Aim of the task ▸ An exact transcription of the entries is required, with no images included.

Source data:

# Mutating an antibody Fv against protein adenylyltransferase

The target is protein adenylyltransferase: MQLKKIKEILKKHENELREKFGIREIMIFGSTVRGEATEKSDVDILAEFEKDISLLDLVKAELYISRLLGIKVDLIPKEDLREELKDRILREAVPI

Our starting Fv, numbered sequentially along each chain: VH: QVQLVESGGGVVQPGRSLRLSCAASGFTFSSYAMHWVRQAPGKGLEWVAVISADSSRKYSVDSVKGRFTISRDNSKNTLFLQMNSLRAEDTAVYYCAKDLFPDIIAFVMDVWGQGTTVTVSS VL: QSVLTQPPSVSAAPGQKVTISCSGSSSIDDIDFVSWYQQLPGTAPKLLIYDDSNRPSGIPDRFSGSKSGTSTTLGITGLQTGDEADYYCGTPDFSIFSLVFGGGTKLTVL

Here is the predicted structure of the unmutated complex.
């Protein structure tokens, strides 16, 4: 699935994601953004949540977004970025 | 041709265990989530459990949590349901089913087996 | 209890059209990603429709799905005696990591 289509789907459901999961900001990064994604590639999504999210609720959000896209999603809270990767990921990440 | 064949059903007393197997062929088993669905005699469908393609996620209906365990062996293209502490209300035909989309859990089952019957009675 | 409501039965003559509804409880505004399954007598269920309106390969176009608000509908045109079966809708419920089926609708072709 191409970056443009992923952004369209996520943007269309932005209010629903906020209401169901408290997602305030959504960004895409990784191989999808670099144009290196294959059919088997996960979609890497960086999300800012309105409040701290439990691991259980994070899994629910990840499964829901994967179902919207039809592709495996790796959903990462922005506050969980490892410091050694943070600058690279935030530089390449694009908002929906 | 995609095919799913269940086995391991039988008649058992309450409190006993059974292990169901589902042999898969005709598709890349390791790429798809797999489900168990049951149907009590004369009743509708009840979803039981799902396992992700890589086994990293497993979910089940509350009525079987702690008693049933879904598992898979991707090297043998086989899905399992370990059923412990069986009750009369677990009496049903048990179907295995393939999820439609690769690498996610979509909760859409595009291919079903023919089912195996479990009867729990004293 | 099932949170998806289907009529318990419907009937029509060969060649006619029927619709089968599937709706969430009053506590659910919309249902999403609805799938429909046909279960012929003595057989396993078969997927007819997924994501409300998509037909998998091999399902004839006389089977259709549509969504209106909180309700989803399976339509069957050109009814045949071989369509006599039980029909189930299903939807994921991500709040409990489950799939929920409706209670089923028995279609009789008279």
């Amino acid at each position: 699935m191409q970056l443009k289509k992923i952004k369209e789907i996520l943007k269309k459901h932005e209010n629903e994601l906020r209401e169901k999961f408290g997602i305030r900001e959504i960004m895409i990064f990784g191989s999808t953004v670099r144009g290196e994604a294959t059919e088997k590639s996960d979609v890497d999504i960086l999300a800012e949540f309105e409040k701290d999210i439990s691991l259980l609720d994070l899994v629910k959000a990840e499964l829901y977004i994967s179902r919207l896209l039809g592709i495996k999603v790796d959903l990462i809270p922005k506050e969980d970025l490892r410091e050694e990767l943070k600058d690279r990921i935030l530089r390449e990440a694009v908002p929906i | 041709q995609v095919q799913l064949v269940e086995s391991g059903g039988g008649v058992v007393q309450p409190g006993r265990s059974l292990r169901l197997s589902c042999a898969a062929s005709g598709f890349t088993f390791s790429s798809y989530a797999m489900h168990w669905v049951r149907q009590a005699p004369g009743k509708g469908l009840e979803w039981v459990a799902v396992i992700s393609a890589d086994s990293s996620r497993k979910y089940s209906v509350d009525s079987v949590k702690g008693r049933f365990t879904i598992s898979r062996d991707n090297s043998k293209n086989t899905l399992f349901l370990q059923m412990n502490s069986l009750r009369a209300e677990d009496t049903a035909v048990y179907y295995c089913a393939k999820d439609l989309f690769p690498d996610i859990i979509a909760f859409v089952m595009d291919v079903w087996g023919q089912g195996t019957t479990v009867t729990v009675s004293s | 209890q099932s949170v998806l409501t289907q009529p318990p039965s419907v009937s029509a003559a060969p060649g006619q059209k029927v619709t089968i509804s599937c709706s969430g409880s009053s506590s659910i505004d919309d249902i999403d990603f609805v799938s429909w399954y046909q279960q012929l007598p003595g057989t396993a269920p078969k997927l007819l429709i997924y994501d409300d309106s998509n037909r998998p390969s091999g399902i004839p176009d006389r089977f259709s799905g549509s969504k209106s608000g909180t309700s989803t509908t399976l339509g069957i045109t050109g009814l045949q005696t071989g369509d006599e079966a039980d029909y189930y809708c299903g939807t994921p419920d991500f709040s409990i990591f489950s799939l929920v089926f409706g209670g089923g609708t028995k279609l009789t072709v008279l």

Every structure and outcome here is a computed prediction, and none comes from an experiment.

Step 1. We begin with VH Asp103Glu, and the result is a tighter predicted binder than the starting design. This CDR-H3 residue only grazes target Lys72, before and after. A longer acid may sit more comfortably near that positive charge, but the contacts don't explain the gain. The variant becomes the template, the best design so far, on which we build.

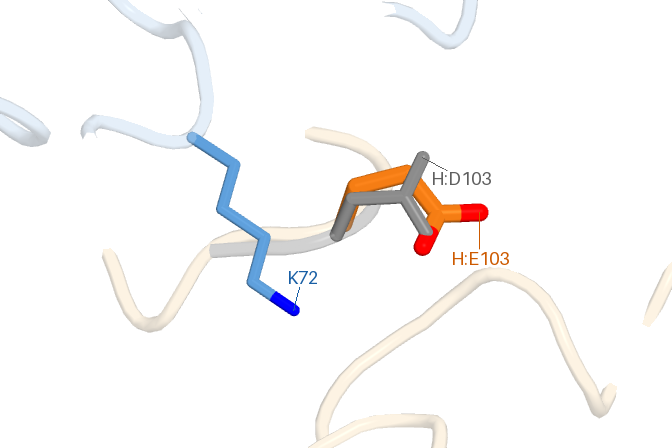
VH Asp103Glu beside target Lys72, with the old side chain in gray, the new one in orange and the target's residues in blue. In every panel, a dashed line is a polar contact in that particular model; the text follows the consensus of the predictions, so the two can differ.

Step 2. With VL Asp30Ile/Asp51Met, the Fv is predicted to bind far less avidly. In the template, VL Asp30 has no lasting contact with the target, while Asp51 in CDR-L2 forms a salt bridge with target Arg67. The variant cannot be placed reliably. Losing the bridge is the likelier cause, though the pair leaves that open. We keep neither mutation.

Reply to the exercise ▸
# Mutating an antibody Fv against protein adenylyltransferase

The target is protein adenylyltransferase: MQLKKIKEILKKHENELREKFGIREIMIFGSTVRGEATEKSDVDILAEFEKDISLLDLVKAELYISRLLGIKVDLIPKEDLREELKDRILREAVPI

Our starting Fv, numbered sequentially along each chain: VH: QVQLVESGGGVVQPGRSLRLSCAASGFTFSSYAMHWVRQAPGKGLEWVAVISADSSRKYSVDSVKGRFTISRDNSKNTLFLQMNSLRAEDTAVYYCAKDLFPDIIAFVMDVWGQGTTVTVSS VL: QSVLTQPPSVSAAPGQKVTISCSGSSSIDDIDFVSWYQQLPGTAPKLLIYDDSNRPSGIPDRFSGSKSGTSTTLGITGLQTGDEADYYCGTPDFSIFSLVFGGGTKLTVL

Here is the predicted structure of the unmutated complex.
């Protein structure tokens, strides 16, 4: 699935994601953004949540977004970025 | 041709265990989530459990949590349901089913087996 | 209890059209990603429709799905005696990591 289509789907459901999961900001990064994604590639999504999210609720959000896209999603809270990767990921990440 | 064949059903007393197997062929088993669905005699469908393609996620209906365990062996293209502490209300035909989309859990089952019957009675 | 409501039965003559509804409880505004399954007598269920309106390969176009608000509908045109079966809708419920089926609708072709 191409970056443009992923952004369209996520943007269309932005209010629903906020209401169901408290997602305030959504960004895409990784191989999808670099144009290196294959059919088997996960979609890497960086999300800012309105409040701290439990691991259980994070899994629910990840499964829901994967179902919207039809592709495996790796959903990462922005506050969980490892410091050694943070600058690279935030530089390449694009908002929906 | 995609095919799913269940086995391991039988008649058992309450409190006993059974292990169901589902042999898969005709598709890349390791790429798809797999489900168990049951149907009590004369009743509708009840979803039981799902396992992700890589086994990293497993979910089940509350009525079987702690008693049933879904598992898979991707090297043998086989899905399992370990059923412990069986009750009369677990009496049903048990179907295995393939999820439609690769690498996610979509909760859409595009291919079903023919089912195996479990009867729990004293 | 099932949170998806289907009529318990419907009937029509060969060649006619029927619709089968599937709706969430009053506590659910919309249902999403609805799938429909046909279960012929003595057989396993078969997927007819997924994501409300998509037909998998091999399902004839006389089977259709549509969504209106909180309700989803399976339509069957050109009814045949071989369509006599039980029909189930299903939807994921991500709040409990489950799939929920409706209670089923028995279609009789008279």
């Amino acid at each position: 699935m191409q970056l443009k289509k992923i952004k369209e789907i996520l943007k269309k459901h932005e209010n629903e994601l906020r209401e169901k999961f408290g997602i305030r900001e959504i960004m895409i990064f990784g191989s999808t953004v670099r144009g290196e994604a294959t059919e088997k590639s996960d979609v890497d999504i960086l999300a800012e949540f309105e409040k701290d999210i439990s691991l259980l609720d994070l899994v629910k959000a990840e499964l829901y977004i994967s179902r919207l896209l039809g592709i495996k999603v790796d959903l990462i809270p922005k506050e969980d970025l490892r410091e050694e990767l943070k600058d690279r990921i935030l530089r390449e990440a694009v908002p929906i | 041709q995609v095919q799913l064949v269940e086995s391991g059903g039988g008649v058992v007393q309450p409190g006993r265990s059974l292990r169901l197997s589902c042999a898969a062929s005709g598709f890349t088993f390791s790429s798809y989530a797999m489900h168990w669905v049951r149907q009590a005699p004369g009743k509708g469908l009840e979803w039981v459990a799902v396992i992700s393609a890589d086994s990293s996620r497993k979910y089940s209906v509350d009525s079987v949590k702690g008693r049933f365990t879904i598992s898979r062996d991707n090297s043998k293209n086989t899905l399992f349901l370990q059923m412990n502490s069986l009750r009369a209300e677990d009496t049903a035909v048990y179907y295995c089913a393939k999820d439609l989309f690769p690498d996610i859990i979509a909760f859409v089952m595009d291919v079903w087996g023919q089912g195996t019957t479990v009867t729990v009675s004293s | 209890q099932s949170v998806l409501t289907q009529p318990p039965s419907v009937s029509a003559a060969p060649g006619q059209k029927v619709t089968i509804s599937c709706s969430g409880s009053s506590s659910i505004d919309d249902i999403d990603f609805v799938s429909w399954y046909q279960q012929l007598p003595g057989t396993a269920p078969k997927l007819l429709i997924y994501d409300d309106s998509n037909r998998p390969s091999g399902i004839p176009d006389r089977f259709s799905g549509s969504k209106s608000g909180t309700s989803t509908t399976l339509g069957i045109t050109g009814l045949q005696t071989g369509d006599e079966a039980d029909y189930y809708c299903g939807t994921p419920d991500f709040s409990i990591f489950s799939l929920v089926f409706g209670g089923g609708t028995k279609l009789t072709v008279l």

Every structure and outcome here is a computed prediction, and none comes from an experiment.

Step 1. We begin with VH Asp103Glu, and the result is a tighter predicted binder than the starting design. This CDR-H3 residue only grazes target Lys72, before and after. A longer acid may sit more comfortably near that positive charge, but the contacts don't explain the gain. The variant becomes the template, the best design so far, on which we build.

VH Asp103Glu beside target Lys72, with the old side chain in gray, the new one in orange and the target's residues in blue. In every panel, a dashed line is a polar contact in that particular model; the text follows the consensus of the predictions, so the two can differ.

Step 2. With VL Asp30Ile/Asp51Met, the Fv is predicted to bind far less avidly. In the template, VL Asp30 has no lasting contact with the target, while Asp51 in CDR-L2 forms a salt bridge with target Arg67. The variant cannot be placed reliably. Losing the bridge is the likelier cause, though the pair leaves that open. We keep neither mutation.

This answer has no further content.